(Recorded data)
┄┄┄┄┄┄┄┄┄┄┄┄┄┄┄┄┄┄┄┄

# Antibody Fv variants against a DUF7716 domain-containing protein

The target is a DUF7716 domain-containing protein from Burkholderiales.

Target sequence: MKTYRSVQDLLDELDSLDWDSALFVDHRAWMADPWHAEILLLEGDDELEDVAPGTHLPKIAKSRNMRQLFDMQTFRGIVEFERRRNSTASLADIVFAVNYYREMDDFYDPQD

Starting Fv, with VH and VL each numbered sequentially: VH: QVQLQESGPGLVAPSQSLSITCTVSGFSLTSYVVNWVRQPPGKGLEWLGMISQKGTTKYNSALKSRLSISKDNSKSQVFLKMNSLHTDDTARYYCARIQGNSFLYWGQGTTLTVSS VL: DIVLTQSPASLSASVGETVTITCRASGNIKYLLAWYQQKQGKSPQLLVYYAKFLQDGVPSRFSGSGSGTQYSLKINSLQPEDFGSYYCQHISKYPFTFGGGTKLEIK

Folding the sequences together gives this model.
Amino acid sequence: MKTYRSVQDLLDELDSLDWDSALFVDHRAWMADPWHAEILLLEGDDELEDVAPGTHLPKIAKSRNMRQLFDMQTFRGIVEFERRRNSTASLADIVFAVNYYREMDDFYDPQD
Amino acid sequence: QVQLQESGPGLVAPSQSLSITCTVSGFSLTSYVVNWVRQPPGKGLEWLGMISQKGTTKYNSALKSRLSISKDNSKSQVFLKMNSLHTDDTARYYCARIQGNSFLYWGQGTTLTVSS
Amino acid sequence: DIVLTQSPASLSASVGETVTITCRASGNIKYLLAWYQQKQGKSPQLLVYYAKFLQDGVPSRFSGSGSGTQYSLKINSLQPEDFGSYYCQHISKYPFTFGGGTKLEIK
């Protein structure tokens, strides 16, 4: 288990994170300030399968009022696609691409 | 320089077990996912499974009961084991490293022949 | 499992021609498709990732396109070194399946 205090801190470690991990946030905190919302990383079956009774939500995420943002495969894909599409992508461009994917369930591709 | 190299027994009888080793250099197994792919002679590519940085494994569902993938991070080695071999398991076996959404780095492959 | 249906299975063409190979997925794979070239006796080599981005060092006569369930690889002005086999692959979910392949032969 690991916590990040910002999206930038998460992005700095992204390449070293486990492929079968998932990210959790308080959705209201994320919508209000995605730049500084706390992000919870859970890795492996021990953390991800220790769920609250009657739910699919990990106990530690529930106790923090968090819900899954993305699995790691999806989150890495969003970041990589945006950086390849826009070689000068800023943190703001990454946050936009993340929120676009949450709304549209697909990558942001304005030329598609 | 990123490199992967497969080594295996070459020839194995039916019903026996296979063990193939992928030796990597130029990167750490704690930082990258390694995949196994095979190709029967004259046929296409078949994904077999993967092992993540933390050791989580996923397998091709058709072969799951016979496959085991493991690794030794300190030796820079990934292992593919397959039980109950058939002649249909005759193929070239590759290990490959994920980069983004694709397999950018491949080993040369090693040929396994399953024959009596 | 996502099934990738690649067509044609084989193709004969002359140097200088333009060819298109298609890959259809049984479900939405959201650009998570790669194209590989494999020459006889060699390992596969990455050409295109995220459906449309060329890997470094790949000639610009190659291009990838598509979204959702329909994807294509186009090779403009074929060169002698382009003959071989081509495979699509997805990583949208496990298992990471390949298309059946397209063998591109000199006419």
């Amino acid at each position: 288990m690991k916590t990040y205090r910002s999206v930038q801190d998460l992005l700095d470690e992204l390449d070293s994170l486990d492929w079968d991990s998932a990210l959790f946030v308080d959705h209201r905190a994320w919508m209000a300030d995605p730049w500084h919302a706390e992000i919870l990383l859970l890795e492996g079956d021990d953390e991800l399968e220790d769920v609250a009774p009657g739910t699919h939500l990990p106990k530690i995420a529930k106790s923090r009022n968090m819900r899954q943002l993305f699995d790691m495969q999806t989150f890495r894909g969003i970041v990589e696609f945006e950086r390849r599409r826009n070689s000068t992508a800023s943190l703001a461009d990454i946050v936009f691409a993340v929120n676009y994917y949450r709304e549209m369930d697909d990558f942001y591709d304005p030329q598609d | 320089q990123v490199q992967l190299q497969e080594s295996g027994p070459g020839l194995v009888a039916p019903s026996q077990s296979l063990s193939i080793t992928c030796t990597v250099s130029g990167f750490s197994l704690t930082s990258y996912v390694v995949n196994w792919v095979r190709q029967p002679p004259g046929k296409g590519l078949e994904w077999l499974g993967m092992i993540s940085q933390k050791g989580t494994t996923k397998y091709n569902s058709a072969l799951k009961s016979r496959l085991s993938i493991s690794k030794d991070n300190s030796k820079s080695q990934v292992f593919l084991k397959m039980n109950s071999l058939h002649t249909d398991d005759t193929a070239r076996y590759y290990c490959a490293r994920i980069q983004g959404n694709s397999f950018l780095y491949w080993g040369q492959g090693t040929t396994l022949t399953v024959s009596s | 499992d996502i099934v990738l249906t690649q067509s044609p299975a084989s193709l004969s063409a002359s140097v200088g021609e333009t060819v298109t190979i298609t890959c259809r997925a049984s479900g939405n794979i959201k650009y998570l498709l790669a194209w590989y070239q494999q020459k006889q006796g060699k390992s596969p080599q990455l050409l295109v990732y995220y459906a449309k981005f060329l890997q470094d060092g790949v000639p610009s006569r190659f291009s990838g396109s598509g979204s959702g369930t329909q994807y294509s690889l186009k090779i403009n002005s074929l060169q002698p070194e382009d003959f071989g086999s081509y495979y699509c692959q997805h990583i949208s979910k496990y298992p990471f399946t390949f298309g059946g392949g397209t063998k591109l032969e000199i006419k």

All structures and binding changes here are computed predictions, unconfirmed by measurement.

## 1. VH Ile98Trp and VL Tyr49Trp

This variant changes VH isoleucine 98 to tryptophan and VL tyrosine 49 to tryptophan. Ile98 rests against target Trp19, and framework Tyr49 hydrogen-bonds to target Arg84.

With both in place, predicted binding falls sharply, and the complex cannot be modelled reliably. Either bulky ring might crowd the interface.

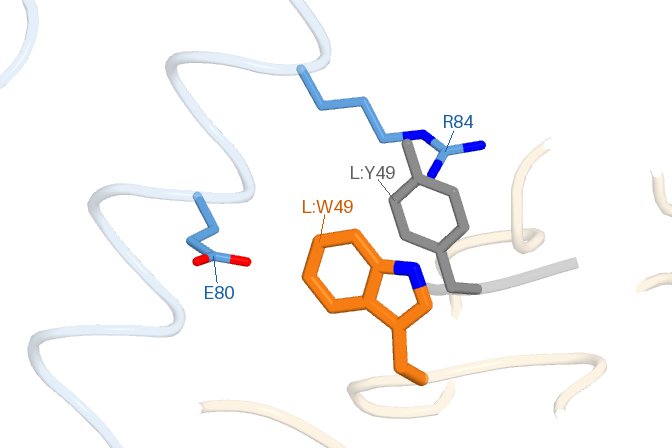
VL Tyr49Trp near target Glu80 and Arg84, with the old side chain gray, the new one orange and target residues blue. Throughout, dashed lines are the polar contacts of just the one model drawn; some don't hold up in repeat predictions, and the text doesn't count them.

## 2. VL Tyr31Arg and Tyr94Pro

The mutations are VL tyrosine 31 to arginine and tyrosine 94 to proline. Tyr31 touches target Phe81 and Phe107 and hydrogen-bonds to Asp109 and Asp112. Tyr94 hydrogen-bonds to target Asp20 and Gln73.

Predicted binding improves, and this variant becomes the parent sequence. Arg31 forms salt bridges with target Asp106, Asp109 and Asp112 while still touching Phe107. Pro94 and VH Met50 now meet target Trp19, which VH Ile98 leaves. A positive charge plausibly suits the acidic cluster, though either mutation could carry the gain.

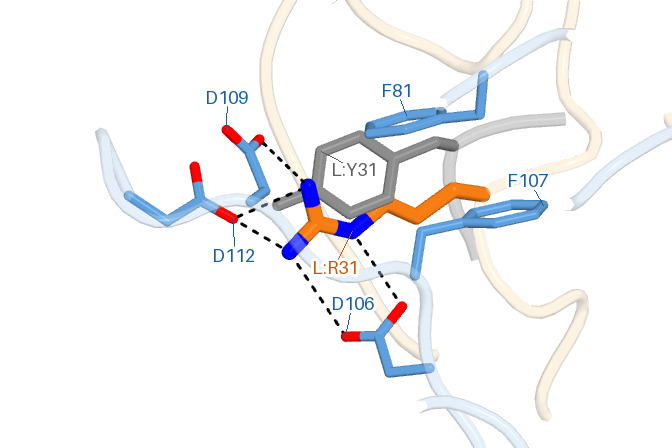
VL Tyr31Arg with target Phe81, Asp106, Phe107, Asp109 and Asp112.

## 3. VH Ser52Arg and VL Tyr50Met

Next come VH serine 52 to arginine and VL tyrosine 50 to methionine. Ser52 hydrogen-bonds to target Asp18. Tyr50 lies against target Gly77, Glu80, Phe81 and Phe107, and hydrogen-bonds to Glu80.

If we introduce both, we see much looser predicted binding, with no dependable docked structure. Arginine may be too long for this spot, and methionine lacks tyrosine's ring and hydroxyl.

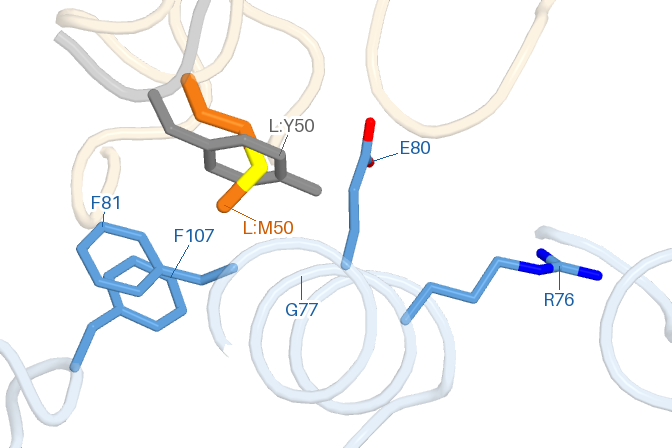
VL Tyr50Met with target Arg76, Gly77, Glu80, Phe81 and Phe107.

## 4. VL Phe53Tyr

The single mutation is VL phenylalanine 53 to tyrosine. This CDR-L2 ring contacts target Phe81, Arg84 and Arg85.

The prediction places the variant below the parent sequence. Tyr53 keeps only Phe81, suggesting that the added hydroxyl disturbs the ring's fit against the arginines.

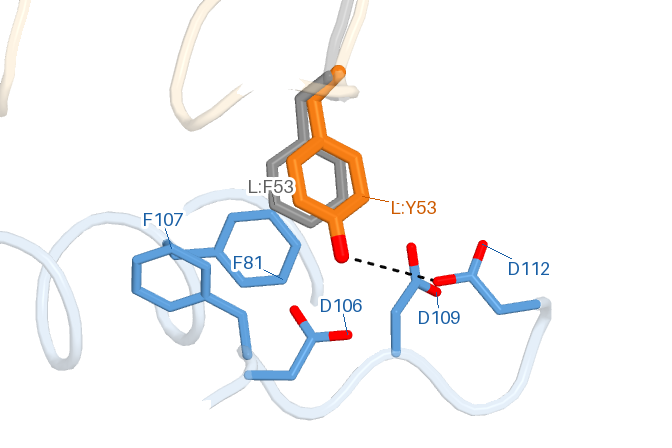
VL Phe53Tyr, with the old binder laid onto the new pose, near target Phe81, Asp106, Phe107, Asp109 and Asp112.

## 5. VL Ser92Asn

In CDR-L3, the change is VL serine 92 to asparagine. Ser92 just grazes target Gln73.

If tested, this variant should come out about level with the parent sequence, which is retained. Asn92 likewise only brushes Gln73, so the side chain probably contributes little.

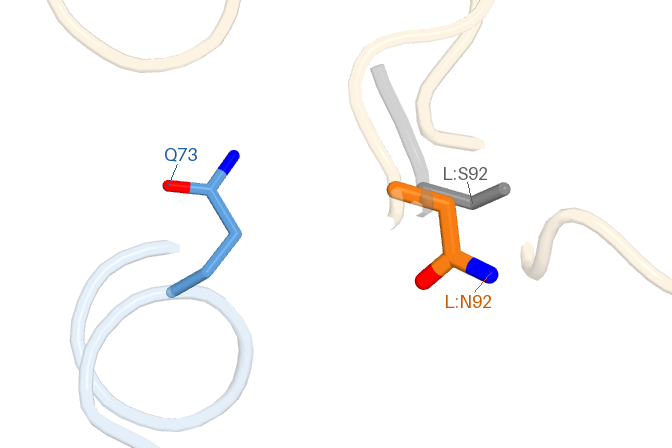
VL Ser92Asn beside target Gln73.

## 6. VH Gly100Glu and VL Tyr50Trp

┄┄┄┄┄┄┄┄┄┄┄┄┄┄┄┄┄┄┄┄

**PROBLEM REQUIREMENTS**
Print nothing but the lines from the line with "VL Ser92Asn beside target Gln73." to the last line of the records above. Both of those lines count.

**EXPECTED OUTPUT**
VL Ser92Asn beside target Gln73.

## 6. VH Gly100Glu and VL Tyr50Trp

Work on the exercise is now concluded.